PROBLEM REQUIREMENTS:
From the records below, please return each line that holds the word "sequence".

DATA EXTRACT:
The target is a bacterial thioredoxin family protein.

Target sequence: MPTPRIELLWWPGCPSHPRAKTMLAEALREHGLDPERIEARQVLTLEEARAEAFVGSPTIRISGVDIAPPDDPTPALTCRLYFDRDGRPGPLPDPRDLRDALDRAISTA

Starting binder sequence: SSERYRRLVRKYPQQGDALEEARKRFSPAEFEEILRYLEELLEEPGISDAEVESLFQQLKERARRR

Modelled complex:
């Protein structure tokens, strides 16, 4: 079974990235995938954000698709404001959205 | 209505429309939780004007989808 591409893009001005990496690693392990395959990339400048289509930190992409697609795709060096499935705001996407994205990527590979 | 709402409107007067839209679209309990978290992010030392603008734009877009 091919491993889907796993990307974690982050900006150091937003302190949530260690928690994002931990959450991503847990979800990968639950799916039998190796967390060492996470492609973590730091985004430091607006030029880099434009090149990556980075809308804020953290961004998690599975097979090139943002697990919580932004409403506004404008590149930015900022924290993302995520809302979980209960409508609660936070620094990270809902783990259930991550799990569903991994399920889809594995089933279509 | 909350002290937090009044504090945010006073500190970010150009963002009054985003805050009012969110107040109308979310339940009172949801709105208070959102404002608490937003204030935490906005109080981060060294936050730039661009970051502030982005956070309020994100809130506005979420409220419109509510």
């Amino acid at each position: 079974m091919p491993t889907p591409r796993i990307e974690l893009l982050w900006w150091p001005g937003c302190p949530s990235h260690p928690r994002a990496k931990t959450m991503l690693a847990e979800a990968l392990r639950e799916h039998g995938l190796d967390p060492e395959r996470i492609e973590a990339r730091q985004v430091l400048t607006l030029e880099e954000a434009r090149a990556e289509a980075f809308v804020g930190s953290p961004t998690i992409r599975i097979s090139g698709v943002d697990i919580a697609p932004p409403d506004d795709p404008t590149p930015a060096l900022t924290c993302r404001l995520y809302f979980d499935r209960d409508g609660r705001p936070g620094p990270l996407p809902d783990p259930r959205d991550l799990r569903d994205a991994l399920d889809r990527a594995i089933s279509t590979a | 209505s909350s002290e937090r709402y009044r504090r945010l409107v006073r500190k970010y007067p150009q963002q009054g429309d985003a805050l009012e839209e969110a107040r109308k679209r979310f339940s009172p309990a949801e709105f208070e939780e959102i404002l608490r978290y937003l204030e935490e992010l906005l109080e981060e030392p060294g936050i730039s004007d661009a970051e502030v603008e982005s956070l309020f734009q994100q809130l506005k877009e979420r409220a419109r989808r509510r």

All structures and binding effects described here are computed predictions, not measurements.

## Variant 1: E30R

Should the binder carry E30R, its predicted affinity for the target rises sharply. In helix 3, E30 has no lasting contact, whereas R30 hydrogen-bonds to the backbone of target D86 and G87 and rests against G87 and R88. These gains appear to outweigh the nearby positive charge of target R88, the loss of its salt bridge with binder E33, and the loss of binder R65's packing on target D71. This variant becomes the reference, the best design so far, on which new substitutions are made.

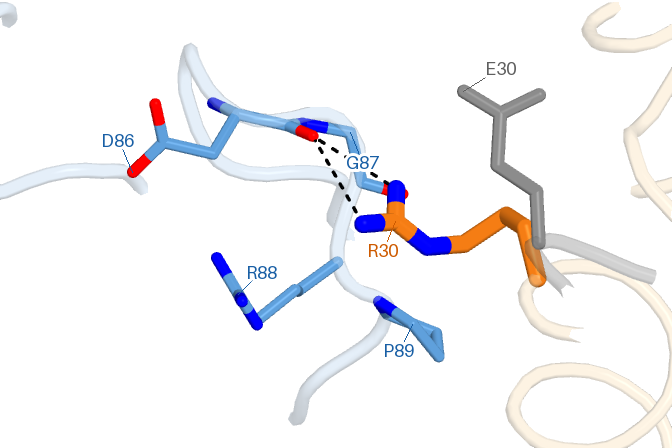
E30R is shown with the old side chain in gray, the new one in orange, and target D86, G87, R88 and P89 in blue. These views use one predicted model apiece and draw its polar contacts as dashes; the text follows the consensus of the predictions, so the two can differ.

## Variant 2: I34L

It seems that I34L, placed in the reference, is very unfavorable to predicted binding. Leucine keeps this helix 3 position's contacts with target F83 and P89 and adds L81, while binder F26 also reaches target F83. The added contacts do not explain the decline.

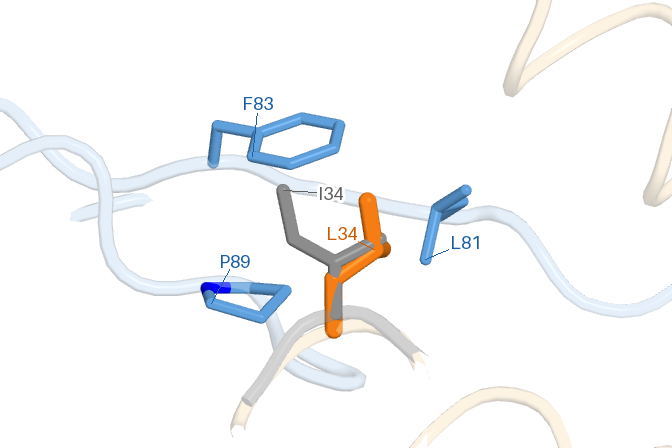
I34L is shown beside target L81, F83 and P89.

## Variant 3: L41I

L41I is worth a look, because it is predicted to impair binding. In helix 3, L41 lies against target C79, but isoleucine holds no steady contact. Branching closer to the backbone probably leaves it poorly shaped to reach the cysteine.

OUTPUT FOR THIS EXERCISE:
Target sequence: MPTPRIELLWWPGCPSHPRAKTMLAEALREHGLDPERIEARQVLTLEEARAEAFVGSPTIRISGVDIAPPDDPTPALTCRLYFDRDGRPGPLPDPRDLRDALDRAISTA
Starting binder sequence: SSERYRRLVRKYPQQGDALEEARKRFSPAEFEEILRYLEELLEEPGISDAEVESLFQQLKERARRR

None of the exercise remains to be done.